The award of funding to help sub-postmasters and sub-postmistresses to diversify and improve their Post Offices is most welcome. In Monouthshire Usk, Caldicot and Magor post offices were 3 out of the 75 post offices across Wales to be awarded grants from the Post Office Diversification Fund. Most people and most political parties recognise that Post Offices play a vital roll at the heart of their communities and are real lifelines to vulnerable people.
The Post Office Diversification Fund is planned to run for three years and has been set up to offer help and advice with advertising, marketing, business advice, training and setting up new services for customers. The fund can also help with improving access, security and upgrading computer equipment, etc. This is the One Wales Government helping to deliver improvements to important services in our communities, which makes a pleasant change by way of comparison with recent Westminster Governments.
With a Westminster election pending, it is worth remembering that while the Post Office Closure Programme has always been Westminster driven and a non devolved matter enough voices of concern were raised in Wales to make the National Assembly listen. Despite the fact that local Labour MP's in Caerphilly (Wayne David) and Newport East (Jessica Morden) said one thing about the closure programme but voted for it in Westminster and hoped that no one would notice - oops! there were a number of successful local campaigns to keep their post offices.

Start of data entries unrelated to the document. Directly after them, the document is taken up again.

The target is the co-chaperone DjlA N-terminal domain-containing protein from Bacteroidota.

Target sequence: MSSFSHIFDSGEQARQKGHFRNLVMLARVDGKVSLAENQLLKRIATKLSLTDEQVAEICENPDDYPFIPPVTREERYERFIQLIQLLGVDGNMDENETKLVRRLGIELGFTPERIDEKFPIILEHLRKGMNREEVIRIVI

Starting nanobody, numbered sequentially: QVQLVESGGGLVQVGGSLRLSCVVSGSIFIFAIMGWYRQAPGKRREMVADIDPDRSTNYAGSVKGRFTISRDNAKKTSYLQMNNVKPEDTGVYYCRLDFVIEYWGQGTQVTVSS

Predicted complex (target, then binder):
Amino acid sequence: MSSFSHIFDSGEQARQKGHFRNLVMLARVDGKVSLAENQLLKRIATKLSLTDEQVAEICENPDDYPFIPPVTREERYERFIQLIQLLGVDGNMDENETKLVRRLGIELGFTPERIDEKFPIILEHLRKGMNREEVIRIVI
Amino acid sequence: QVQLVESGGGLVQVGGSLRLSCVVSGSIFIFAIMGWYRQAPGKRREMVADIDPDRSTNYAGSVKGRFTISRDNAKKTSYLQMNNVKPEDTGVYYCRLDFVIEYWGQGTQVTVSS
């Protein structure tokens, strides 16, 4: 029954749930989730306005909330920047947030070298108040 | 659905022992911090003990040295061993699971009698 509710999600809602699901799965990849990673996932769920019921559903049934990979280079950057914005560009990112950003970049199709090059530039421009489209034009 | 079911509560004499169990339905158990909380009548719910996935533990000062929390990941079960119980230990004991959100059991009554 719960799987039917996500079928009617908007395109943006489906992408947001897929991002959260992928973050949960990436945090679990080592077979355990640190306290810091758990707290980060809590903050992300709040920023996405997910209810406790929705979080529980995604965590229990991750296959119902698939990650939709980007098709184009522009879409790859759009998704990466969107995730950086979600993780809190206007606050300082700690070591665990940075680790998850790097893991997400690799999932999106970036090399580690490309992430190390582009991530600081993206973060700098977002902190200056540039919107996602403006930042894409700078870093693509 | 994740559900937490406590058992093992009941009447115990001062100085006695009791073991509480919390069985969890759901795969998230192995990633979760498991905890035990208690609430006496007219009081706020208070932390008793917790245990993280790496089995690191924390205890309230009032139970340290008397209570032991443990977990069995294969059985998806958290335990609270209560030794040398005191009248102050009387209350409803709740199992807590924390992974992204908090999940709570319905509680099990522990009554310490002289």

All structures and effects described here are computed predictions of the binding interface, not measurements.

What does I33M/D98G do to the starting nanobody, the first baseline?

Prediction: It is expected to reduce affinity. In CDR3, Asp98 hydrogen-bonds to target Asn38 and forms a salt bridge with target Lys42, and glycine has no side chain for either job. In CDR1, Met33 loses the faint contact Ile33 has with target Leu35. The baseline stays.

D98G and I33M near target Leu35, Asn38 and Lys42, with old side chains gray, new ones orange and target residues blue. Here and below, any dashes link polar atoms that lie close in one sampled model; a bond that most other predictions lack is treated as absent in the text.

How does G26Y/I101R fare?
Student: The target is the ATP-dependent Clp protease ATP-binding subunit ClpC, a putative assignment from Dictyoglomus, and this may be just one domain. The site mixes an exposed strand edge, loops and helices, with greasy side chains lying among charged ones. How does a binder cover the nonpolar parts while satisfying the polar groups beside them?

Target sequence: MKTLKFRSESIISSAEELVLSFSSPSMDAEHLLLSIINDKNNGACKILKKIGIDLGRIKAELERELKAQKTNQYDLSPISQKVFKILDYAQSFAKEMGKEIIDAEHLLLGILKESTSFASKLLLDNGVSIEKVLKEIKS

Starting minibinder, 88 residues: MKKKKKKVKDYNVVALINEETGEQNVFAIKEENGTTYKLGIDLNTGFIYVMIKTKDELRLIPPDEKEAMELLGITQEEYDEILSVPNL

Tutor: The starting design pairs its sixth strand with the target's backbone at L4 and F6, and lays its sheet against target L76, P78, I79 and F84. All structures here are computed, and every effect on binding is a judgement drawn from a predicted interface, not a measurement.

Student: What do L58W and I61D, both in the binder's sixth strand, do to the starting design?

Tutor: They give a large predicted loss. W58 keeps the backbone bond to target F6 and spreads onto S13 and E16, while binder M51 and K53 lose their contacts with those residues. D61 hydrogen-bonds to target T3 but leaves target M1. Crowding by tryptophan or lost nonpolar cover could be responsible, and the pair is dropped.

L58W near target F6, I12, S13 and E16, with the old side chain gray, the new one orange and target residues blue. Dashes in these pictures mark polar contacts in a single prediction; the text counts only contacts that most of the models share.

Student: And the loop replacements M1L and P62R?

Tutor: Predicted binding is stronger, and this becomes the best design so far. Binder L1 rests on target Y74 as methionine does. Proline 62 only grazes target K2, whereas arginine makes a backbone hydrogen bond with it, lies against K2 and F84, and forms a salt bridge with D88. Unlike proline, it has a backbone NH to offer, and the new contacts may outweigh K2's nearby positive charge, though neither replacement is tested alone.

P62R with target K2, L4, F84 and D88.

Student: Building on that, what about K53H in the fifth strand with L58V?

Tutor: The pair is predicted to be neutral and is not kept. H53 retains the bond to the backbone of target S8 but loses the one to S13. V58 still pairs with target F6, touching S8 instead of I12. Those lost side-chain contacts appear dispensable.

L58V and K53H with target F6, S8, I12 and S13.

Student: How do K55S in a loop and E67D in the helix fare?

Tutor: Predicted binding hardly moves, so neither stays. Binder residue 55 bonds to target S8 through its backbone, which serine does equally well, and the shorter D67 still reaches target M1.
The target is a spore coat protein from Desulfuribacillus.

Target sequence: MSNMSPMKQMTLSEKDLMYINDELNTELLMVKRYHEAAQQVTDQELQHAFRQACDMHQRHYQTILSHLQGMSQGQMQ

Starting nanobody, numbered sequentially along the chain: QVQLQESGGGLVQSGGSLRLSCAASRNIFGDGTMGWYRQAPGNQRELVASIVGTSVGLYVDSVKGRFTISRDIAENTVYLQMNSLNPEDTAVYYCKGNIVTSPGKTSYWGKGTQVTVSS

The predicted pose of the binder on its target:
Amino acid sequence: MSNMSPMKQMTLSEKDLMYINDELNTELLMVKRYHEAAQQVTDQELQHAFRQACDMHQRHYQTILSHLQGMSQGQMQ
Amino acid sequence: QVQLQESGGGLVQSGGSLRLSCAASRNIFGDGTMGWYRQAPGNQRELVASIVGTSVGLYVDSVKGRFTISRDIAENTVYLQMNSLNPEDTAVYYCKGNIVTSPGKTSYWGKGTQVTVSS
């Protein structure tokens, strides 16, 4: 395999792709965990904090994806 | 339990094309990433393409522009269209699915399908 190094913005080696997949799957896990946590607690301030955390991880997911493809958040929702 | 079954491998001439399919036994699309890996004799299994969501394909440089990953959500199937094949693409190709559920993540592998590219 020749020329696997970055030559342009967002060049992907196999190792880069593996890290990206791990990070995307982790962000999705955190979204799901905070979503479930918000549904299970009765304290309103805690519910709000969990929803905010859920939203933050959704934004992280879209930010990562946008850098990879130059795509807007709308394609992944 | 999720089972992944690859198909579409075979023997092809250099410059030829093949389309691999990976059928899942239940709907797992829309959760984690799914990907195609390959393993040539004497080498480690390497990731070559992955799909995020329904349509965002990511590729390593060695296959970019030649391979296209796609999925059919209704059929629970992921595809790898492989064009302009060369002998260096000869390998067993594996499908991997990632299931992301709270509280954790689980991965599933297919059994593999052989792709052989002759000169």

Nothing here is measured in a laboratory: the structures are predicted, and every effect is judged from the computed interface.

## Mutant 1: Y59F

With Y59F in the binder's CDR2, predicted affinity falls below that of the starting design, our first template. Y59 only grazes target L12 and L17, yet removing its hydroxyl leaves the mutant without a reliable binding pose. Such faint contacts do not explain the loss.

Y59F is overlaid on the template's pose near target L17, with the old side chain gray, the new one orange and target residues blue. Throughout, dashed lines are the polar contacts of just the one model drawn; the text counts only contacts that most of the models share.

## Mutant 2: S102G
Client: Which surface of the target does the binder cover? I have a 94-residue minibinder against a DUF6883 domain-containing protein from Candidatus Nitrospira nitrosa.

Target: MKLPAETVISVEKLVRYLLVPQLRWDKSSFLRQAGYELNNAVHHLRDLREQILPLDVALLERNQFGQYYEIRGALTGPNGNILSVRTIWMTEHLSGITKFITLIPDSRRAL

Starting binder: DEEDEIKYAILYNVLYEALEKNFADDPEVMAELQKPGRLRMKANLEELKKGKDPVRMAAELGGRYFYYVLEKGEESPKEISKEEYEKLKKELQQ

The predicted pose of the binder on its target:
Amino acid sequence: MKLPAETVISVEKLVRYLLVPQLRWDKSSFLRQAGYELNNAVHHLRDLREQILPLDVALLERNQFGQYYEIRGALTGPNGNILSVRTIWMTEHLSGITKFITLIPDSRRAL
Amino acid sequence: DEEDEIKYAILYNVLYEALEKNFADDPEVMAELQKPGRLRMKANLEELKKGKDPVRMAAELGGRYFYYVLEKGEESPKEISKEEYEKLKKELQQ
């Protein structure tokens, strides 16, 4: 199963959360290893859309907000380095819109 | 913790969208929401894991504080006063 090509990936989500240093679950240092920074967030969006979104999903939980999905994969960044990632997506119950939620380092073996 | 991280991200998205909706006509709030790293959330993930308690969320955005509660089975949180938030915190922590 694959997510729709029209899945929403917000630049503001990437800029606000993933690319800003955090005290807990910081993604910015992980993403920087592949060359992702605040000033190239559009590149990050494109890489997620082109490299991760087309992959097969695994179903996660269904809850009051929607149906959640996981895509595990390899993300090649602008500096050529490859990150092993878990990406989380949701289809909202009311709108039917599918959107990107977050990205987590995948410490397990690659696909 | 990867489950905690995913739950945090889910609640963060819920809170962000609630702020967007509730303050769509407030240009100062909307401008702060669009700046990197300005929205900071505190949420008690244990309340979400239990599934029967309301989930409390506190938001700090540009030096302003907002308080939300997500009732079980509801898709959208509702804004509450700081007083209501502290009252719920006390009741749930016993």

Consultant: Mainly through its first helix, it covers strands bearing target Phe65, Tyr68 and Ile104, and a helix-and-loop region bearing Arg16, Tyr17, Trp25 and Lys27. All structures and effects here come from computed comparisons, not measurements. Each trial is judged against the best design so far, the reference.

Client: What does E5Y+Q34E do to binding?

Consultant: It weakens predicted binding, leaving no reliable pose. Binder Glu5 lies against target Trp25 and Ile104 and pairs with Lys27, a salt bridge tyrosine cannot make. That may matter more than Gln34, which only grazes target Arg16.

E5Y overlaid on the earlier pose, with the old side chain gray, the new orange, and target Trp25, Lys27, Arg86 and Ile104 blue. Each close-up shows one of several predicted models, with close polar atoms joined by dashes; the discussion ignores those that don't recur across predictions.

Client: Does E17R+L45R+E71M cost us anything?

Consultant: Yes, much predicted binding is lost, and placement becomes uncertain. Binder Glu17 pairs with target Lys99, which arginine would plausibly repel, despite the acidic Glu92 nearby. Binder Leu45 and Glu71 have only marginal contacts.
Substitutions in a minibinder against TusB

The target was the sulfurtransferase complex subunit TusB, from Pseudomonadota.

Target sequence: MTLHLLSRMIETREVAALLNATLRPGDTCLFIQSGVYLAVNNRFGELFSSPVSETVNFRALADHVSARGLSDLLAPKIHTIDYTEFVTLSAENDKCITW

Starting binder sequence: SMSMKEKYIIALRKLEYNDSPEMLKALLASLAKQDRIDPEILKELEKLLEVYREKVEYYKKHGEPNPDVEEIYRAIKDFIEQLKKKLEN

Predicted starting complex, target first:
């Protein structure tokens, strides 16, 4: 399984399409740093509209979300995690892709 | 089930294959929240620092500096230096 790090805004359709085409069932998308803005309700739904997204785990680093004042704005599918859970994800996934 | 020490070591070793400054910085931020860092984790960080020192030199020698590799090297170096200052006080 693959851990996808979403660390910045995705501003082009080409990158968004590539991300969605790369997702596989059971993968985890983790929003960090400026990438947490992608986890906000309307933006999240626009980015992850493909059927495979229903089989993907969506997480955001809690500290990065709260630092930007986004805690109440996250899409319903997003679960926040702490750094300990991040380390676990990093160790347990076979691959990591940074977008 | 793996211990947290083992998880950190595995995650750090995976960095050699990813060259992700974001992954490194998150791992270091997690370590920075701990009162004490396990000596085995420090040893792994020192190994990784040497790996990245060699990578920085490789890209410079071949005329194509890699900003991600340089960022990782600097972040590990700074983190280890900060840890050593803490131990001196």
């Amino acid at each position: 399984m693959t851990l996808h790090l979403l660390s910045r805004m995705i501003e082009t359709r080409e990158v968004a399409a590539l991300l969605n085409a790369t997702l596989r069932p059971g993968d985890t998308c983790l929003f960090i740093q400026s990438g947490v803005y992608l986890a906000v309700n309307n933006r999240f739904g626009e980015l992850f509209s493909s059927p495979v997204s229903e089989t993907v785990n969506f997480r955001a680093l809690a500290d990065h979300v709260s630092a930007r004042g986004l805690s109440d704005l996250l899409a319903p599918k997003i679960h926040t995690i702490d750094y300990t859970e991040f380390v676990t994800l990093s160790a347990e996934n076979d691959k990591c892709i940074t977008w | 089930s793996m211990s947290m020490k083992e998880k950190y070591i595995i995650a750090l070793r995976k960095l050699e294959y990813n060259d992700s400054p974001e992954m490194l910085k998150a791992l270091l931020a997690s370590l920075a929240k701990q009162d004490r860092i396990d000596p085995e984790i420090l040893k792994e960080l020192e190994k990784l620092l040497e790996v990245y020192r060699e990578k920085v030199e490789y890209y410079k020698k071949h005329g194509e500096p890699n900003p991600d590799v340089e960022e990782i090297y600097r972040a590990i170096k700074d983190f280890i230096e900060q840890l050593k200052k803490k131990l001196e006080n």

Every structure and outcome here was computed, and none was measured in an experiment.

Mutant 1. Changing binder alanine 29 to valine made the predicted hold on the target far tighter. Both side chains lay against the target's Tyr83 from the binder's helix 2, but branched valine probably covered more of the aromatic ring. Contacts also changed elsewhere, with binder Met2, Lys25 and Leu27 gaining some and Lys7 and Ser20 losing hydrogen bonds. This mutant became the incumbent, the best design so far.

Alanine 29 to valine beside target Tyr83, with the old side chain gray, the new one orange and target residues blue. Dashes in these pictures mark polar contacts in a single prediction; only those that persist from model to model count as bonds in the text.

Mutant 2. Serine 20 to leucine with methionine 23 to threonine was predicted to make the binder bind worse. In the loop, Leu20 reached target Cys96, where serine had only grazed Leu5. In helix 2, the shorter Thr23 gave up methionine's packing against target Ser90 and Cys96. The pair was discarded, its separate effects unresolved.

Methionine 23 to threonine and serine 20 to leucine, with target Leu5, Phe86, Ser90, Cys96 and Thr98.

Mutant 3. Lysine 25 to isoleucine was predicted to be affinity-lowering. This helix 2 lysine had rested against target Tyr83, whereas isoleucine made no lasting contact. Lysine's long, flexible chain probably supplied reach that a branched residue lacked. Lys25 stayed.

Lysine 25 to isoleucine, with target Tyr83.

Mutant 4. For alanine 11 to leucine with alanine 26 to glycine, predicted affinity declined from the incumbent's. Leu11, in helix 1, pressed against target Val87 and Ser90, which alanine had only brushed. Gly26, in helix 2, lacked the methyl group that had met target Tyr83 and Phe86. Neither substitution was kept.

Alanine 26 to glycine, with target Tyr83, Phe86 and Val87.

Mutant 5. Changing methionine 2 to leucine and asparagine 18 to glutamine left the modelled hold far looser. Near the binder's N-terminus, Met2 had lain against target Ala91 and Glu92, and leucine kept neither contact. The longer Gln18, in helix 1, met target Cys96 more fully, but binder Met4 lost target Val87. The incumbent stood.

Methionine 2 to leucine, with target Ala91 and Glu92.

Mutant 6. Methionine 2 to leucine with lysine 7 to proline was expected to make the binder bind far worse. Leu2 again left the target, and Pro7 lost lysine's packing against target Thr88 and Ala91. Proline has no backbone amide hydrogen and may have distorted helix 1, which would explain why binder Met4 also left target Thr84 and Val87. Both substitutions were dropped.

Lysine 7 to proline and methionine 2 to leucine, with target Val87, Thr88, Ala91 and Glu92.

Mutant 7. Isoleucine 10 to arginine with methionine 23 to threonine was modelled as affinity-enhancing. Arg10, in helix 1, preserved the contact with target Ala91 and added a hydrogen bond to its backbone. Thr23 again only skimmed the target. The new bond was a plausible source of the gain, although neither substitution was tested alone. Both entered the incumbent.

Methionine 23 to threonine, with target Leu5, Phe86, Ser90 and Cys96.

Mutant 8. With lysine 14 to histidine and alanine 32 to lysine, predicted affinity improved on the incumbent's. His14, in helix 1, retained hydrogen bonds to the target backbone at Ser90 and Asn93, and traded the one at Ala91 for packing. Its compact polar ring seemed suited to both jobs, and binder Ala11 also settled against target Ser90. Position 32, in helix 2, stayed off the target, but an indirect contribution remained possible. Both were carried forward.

The cold reality is that since 1997, the New Labour Government has ensured that less and less services can be provided through the post office network and has deliberately sought to undermine these vital small businesses; by taking away important income streams such as television licence and the processing of benefits and pension entitlement. The New Labour Government merely followed the policy of its Conservative predecessor by going out of its way to systematically undermine the Post Office Network by making it practically impossible for sub postmasters to earn a living, and forcing them to close their businesses. New Labour came to power in 1997, since then some 4,000 Post offices have been closed, and some 3,000 Post offices were closed by the previous Conservative administration.
When Polling Day comes, amongst all our other concerns, the voters should neither forgive nor forget this government’s role in decimating our Post Office network, if the rundown of our rural and small town Post Offices continues and more are forced to close down then many thousands of more vulnerable older people could become more isolated from the local community in our urban and rural areas.
There is a world of difference between a need for Post Offices to modernise to make them more financially viable, and the programme of wholesale closure that has been undertaken over the last fifteen years. One final thing, it is important to remember that the New Labour Government closed the Post Offices without adequately exploring how Post Offices could expand their services and was merely following the line adopted by the previous Conservative Governments.